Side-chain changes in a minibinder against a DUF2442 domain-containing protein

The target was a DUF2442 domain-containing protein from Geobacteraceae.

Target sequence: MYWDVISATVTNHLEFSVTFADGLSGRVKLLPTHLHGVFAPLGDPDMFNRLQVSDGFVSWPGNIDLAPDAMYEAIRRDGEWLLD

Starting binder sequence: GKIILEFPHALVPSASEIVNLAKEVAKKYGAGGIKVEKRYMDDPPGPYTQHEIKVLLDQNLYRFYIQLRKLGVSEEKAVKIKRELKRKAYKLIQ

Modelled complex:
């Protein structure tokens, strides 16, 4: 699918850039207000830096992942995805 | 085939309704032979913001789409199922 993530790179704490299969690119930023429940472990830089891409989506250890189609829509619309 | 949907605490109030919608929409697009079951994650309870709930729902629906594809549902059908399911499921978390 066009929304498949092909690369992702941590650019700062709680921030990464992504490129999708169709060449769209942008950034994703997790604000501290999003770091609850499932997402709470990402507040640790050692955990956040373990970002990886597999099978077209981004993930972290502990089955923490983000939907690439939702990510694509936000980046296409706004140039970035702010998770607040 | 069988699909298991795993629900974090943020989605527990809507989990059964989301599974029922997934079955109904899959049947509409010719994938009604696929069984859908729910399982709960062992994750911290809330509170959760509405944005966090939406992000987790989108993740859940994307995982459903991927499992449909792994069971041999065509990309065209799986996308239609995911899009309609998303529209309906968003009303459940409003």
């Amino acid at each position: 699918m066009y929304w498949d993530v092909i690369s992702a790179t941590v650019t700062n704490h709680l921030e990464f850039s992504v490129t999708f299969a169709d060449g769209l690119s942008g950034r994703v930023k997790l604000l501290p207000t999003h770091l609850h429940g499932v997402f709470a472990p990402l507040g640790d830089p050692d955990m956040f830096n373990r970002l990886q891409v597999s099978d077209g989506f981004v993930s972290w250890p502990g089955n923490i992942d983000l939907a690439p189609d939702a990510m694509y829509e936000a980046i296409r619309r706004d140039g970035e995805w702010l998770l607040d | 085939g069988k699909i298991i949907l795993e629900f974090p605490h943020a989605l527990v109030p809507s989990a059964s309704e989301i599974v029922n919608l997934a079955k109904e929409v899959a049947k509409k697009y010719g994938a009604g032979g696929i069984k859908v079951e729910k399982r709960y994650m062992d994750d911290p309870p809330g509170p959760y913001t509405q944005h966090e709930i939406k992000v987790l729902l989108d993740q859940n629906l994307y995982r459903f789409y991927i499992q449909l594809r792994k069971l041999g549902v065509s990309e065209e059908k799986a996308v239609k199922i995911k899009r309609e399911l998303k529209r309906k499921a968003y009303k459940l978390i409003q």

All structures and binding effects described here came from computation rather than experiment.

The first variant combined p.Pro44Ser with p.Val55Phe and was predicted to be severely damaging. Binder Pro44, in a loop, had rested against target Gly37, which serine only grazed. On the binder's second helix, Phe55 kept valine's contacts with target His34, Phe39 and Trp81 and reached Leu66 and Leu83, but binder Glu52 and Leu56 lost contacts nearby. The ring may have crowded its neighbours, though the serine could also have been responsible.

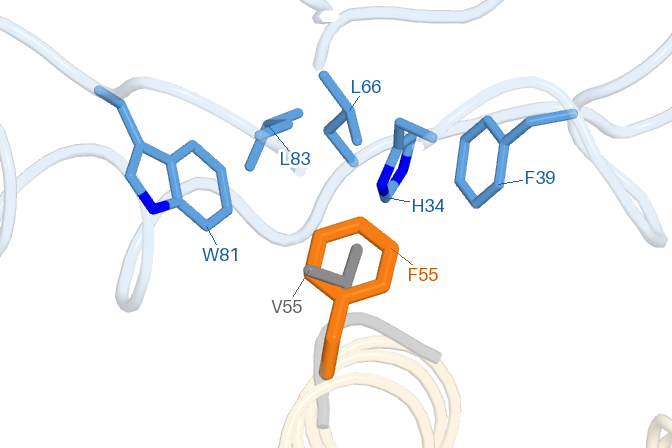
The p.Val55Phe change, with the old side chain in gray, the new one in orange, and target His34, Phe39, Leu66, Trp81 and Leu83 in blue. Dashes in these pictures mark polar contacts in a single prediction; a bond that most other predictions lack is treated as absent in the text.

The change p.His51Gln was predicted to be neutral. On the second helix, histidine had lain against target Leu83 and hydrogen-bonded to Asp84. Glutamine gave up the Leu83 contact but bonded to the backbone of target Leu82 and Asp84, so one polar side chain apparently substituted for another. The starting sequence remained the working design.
# # # # # # #
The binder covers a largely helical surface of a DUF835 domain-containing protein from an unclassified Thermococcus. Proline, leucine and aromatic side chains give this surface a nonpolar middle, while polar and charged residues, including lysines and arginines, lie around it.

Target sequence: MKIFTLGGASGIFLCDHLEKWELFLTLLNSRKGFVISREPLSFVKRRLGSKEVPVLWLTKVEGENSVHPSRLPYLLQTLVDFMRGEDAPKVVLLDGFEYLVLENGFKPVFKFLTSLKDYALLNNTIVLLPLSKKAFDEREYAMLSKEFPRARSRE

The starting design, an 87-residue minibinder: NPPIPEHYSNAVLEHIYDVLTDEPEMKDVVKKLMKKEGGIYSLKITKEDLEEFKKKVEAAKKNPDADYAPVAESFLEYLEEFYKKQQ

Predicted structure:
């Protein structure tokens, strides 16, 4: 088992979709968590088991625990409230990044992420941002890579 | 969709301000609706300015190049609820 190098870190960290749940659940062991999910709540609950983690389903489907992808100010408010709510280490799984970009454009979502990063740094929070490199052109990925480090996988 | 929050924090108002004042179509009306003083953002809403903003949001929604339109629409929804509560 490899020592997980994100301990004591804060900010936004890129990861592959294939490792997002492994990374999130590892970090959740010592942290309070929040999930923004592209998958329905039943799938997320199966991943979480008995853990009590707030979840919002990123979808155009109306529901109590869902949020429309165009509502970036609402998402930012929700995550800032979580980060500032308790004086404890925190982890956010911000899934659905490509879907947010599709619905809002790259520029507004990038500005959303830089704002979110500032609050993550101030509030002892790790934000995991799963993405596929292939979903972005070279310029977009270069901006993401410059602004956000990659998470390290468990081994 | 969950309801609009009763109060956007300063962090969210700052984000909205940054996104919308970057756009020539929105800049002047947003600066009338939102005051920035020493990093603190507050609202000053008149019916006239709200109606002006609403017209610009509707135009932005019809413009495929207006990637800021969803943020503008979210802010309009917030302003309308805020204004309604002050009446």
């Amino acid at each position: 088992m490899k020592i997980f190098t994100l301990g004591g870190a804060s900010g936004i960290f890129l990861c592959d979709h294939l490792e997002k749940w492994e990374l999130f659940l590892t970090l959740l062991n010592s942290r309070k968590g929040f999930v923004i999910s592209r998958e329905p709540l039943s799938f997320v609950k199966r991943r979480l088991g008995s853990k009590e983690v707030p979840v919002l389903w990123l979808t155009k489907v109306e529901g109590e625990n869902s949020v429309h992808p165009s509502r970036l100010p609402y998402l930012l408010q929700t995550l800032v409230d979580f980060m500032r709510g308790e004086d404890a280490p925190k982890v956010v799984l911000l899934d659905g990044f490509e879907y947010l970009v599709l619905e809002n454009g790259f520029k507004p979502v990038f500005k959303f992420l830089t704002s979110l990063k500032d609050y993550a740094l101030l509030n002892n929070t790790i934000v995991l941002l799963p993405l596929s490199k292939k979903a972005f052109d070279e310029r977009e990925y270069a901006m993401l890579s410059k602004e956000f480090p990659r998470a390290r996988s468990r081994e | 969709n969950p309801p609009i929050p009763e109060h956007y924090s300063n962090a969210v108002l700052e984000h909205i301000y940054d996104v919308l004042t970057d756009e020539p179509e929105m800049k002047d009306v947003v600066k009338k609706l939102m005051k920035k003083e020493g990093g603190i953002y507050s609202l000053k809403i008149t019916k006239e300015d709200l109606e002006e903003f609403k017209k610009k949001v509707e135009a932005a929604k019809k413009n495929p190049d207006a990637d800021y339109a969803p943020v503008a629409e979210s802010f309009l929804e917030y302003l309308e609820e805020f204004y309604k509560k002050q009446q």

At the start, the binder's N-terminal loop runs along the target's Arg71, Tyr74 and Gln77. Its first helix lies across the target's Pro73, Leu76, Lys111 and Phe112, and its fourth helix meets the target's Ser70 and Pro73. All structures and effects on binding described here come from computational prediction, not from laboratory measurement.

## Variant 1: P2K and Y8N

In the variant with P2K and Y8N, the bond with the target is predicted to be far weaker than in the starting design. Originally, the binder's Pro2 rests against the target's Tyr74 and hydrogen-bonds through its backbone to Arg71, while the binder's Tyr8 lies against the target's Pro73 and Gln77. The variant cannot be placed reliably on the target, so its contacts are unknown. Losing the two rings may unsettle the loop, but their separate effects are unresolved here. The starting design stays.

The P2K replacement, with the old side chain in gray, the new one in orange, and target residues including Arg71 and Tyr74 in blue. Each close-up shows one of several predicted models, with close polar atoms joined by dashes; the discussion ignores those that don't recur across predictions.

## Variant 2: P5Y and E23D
# # # # # # #
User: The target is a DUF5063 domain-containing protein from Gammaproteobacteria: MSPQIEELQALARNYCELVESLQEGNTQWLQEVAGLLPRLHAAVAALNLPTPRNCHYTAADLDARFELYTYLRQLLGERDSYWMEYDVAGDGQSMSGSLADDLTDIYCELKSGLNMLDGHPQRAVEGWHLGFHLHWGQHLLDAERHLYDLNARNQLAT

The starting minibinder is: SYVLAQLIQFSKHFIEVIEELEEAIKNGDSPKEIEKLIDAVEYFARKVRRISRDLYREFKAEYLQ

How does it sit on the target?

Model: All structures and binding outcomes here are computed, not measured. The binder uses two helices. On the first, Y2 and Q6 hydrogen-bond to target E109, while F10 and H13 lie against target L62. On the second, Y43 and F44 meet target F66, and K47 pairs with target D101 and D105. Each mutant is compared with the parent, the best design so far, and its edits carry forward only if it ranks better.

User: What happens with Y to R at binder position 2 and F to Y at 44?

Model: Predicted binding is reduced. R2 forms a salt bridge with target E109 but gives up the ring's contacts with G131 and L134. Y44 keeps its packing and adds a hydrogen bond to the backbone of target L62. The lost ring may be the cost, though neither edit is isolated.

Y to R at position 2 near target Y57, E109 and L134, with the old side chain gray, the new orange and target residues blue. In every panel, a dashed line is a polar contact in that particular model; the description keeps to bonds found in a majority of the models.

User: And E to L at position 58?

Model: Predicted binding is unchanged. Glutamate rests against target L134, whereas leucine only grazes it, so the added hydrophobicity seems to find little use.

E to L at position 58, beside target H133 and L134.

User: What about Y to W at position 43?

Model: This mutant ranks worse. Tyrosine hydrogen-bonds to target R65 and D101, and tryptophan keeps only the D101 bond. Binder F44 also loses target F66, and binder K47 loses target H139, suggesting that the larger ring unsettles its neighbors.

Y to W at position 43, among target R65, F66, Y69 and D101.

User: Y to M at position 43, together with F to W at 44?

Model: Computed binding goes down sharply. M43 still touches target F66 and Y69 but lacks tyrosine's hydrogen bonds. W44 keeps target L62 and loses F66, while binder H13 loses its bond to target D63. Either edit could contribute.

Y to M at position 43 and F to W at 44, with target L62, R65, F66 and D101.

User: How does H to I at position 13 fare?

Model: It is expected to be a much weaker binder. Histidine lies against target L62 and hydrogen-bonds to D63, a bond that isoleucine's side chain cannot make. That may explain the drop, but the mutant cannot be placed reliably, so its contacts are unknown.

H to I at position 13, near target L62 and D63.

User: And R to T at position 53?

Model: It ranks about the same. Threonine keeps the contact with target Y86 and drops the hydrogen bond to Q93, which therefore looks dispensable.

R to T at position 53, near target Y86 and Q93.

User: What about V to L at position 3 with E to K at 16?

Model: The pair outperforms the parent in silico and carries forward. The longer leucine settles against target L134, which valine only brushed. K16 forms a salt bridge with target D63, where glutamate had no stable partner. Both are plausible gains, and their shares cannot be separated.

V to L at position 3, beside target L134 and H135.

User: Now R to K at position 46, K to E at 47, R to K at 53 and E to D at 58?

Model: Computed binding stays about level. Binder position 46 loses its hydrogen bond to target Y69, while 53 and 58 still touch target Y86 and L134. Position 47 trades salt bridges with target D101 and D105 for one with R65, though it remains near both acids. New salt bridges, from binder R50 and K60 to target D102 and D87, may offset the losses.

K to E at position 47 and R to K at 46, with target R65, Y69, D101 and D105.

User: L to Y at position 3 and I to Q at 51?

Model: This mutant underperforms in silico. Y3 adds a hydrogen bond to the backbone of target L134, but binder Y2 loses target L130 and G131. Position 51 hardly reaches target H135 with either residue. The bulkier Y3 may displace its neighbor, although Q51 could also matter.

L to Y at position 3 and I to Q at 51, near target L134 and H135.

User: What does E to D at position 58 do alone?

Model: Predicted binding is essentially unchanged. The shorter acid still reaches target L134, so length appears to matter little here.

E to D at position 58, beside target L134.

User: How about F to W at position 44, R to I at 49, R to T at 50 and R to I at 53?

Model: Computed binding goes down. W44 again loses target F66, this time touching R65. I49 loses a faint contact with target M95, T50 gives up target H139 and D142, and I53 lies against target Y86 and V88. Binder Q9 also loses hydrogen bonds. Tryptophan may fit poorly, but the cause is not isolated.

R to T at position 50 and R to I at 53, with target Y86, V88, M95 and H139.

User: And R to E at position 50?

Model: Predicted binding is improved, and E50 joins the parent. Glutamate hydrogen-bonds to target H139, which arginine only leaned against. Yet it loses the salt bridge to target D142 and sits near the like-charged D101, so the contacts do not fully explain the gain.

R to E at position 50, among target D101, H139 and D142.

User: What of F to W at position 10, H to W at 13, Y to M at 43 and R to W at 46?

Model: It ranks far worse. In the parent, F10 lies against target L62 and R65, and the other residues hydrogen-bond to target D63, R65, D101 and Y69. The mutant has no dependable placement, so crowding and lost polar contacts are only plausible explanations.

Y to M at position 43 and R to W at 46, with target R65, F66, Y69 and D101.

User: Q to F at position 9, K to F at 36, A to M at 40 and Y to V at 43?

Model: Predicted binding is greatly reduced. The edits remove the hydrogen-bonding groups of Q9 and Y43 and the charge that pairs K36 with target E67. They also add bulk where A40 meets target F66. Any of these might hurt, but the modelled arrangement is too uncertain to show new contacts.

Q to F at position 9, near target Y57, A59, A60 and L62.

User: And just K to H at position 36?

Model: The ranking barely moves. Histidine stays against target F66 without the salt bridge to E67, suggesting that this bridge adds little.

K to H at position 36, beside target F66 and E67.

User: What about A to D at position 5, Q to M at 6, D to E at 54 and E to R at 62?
# # # # # # #
ASSIGNMENT:
Here the output must be the lines above from the line with "R to T at position 53, near" to the line with "User: Now R", both included, duplicated word for word and nothing else.

SOLUTION:
R to T at position 53, near target Y86 and Q93.

User: What about V to L at position 3 with E to K at 16?

Model: The pair outperforms the parent in silico and carries forward. The longer leucine settles against target L134, which valine only brushed. K16 forms a salt bridge with target D63, where glutamate had no stable partner. Both are plausible gains, and their shares cannot be separated.

V to L at position 3, beside target L134 and H135.

User: Now R to K at position 46, K to E at 47, R to K at 53 and E to D at 58?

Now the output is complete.